Profilimden diğer hikayelerime göz atmayı unutmayın 

Tom'dan

Hastane kanadında oturmuş karşımda yatan kıza bakıyordum. O adam da kimdi? Böcürtün taklit ettiği versiyonu bile onu öldürmeye çalışmıştı. Böcürtlerin bir büyücüyü öldürmeye çalışacağını hiç düşünmemiştim. Ama işte Granger karşımda baygın şekilde bunu kanıtlamak için yatıyordu. Gözlerini kırpıştırmaya başladığını fark ettiğimde oturduğum sandalyeden kalkıp yanına gittim

"Hastane kanadındasın" dedim soran gözlerine cevap vererek. Gözleri benimle buluştuğunda yüzüne tuhaf bir ifade yerleşti. Sanki bir şeyler demek istiyor ama söyleyemiyor gibiydi.

"Ne zamandır baygınım?" Yatakta doğrulurken bir yandan da konuşmaya başlamıştı.

"Yaklaşık bir saattir"

"O zamandan beri burada mı bekliyorsun?" Dedi hayretle açılan gözlerini bana dikerek

"Benim için merakın ne kadar önemli olduğunu biliyorsun"

"Bilmez miyim" yataktan kalkarken yüzüne karanlık bir ifade yerleştirdi.

"Seni kurtardığıma göre bence aramızdaki sorunu hallettik" dedim ona hafifçe gülümseyerek. Buradan biran önce ayrılmak için acele ediyordu.

"Ve buna da kendin karar verdin öyle mi?" Kapıya doğru yürürken bana bakmadan konuşmuştu.
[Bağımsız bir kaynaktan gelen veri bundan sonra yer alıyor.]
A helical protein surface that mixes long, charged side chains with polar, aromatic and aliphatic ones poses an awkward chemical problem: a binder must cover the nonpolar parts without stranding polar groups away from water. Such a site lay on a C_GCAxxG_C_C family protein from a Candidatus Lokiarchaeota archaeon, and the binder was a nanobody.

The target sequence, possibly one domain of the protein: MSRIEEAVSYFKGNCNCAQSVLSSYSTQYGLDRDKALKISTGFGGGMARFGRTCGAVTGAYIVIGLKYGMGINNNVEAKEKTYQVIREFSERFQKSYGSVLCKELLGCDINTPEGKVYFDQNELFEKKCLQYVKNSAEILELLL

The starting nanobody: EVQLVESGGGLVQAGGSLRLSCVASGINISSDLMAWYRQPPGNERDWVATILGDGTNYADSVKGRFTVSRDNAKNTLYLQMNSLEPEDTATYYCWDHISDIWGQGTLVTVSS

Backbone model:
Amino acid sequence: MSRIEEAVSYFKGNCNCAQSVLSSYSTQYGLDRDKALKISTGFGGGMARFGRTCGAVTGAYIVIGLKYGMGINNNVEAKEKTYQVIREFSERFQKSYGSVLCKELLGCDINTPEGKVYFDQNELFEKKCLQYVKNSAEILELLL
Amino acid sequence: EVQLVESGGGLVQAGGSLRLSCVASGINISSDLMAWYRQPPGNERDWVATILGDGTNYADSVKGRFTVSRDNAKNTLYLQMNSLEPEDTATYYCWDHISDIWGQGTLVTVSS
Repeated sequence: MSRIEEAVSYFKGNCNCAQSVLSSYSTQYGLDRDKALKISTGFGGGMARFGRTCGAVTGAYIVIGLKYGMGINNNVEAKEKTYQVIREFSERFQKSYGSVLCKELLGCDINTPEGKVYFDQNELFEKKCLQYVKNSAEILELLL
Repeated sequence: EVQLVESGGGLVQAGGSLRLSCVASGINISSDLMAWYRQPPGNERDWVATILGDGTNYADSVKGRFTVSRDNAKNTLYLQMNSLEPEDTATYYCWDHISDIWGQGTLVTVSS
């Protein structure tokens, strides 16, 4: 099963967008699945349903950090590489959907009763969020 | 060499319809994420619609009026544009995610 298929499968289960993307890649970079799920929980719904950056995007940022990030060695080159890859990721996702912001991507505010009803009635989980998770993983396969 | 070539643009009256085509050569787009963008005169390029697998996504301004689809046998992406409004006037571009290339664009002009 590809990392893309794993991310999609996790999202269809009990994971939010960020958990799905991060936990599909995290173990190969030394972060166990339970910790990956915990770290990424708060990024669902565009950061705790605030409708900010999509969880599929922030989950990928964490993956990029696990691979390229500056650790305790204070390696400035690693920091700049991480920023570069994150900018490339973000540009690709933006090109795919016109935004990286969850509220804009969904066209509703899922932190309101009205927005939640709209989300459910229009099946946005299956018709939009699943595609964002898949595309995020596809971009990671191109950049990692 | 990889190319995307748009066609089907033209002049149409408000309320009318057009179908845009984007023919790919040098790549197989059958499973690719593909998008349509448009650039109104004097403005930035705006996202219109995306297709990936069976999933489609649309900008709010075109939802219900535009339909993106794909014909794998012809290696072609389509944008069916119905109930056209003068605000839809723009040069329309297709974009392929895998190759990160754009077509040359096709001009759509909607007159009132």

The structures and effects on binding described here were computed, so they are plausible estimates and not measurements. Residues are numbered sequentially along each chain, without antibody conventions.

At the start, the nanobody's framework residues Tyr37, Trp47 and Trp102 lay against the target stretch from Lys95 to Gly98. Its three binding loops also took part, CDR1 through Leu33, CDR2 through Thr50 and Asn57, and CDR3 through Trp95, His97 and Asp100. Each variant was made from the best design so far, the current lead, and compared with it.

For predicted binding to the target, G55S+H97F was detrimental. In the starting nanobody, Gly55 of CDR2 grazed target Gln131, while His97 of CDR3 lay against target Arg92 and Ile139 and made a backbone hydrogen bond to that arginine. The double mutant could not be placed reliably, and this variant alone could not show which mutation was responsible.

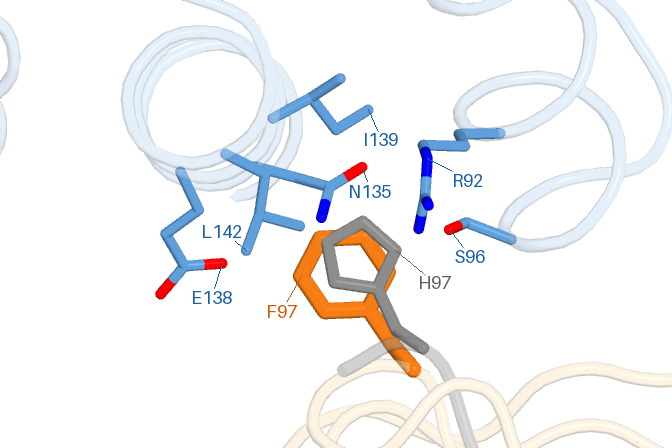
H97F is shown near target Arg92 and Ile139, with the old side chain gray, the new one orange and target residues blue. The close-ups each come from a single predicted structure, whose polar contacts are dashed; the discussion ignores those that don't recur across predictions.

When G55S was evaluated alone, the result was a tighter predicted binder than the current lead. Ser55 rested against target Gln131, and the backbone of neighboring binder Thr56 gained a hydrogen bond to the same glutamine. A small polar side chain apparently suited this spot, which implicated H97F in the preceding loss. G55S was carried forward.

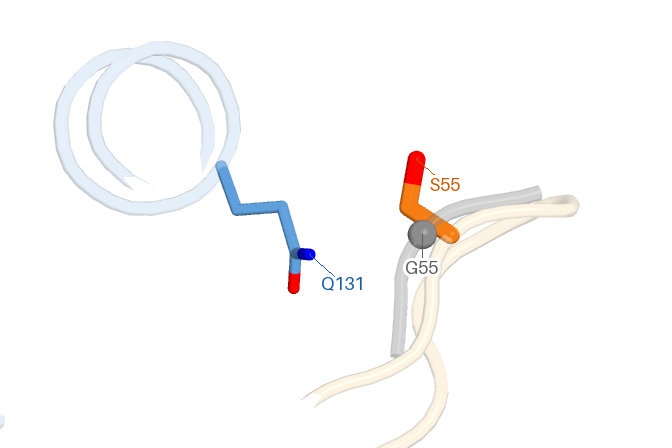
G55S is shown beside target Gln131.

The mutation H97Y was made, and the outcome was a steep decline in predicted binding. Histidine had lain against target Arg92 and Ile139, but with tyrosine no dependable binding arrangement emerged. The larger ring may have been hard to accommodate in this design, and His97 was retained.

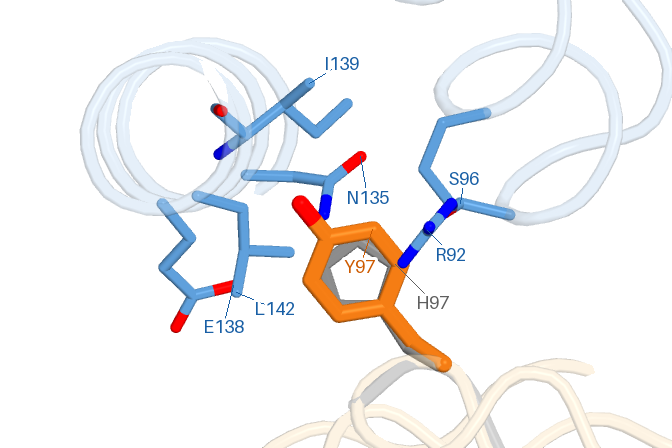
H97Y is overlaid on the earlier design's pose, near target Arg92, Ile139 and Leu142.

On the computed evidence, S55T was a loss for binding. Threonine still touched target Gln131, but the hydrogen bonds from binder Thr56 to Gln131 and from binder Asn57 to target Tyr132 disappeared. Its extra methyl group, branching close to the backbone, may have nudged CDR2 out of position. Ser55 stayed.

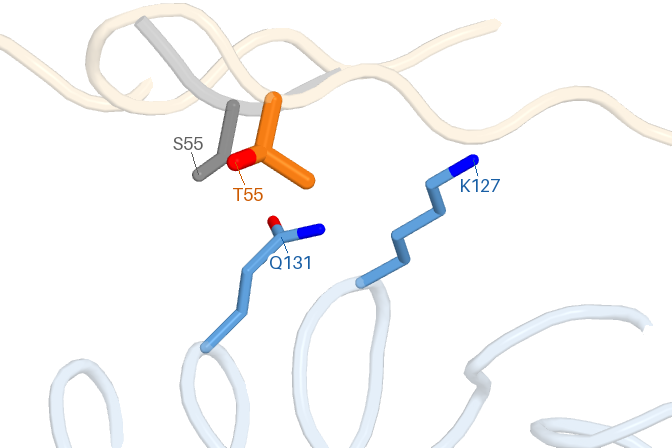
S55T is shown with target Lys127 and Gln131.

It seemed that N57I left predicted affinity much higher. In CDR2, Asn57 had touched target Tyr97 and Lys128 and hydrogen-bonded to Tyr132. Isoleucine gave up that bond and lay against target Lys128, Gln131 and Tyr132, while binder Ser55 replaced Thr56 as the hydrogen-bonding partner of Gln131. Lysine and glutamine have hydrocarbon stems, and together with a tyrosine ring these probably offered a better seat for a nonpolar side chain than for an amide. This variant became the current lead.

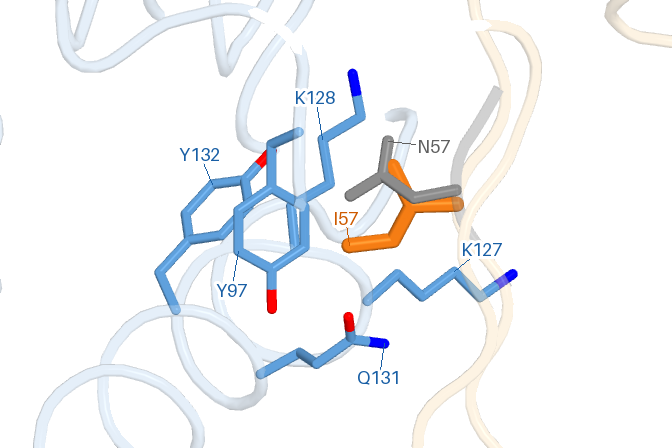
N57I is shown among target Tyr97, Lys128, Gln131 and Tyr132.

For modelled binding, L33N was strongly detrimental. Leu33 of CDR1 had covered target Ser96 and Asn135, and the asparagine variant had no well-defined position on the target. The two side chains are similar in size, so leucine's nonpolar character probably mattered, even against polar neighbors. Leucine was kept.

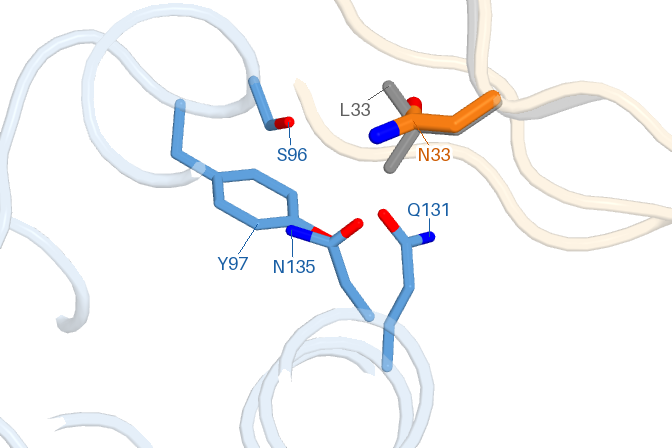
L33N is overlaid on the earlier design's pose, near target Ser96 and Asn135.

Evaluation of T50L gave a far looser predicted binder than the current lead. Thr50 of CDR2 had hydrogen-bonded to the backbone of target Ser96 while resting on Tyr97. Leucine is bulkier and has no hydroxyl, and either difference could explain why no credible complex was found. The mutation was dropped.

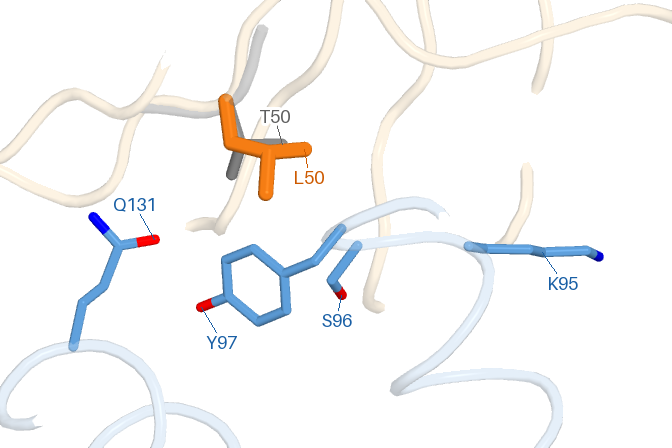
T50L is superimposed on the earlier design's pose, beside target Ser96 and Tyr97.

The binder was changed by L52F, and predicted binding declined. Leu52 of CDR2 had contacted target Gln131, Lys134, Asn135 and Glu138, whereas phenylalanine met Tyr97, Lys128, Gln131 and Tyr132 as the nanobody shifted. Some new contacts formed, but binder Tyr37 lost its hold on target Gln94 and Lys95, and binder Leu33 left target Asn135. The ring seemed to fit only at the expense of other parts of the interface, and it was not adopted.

"Yapma ama Granger senden zaten özür diledim fazla uzatıyorsun" onu anlamıyordum. Tamam belki fazla ileri gitmiştim ama sonuçta özür dilemiştim. Neden özrümü kabul etmek yerine bu saçma inatlaşmayı sürdürüyordu ki?

"Senin için her şey çok basit değil mi Voldemort? Ne istersen hemen olmalı. Bugün seninle konuşmak istiyorum Granger hadi benimle konuş. Bugün seni lanetlemek istiyorum Granger. Bugün seni görmek istemiyorum Granger" korkunç taklidini bitirdiğinde artık yürümeyi bırakmıştım.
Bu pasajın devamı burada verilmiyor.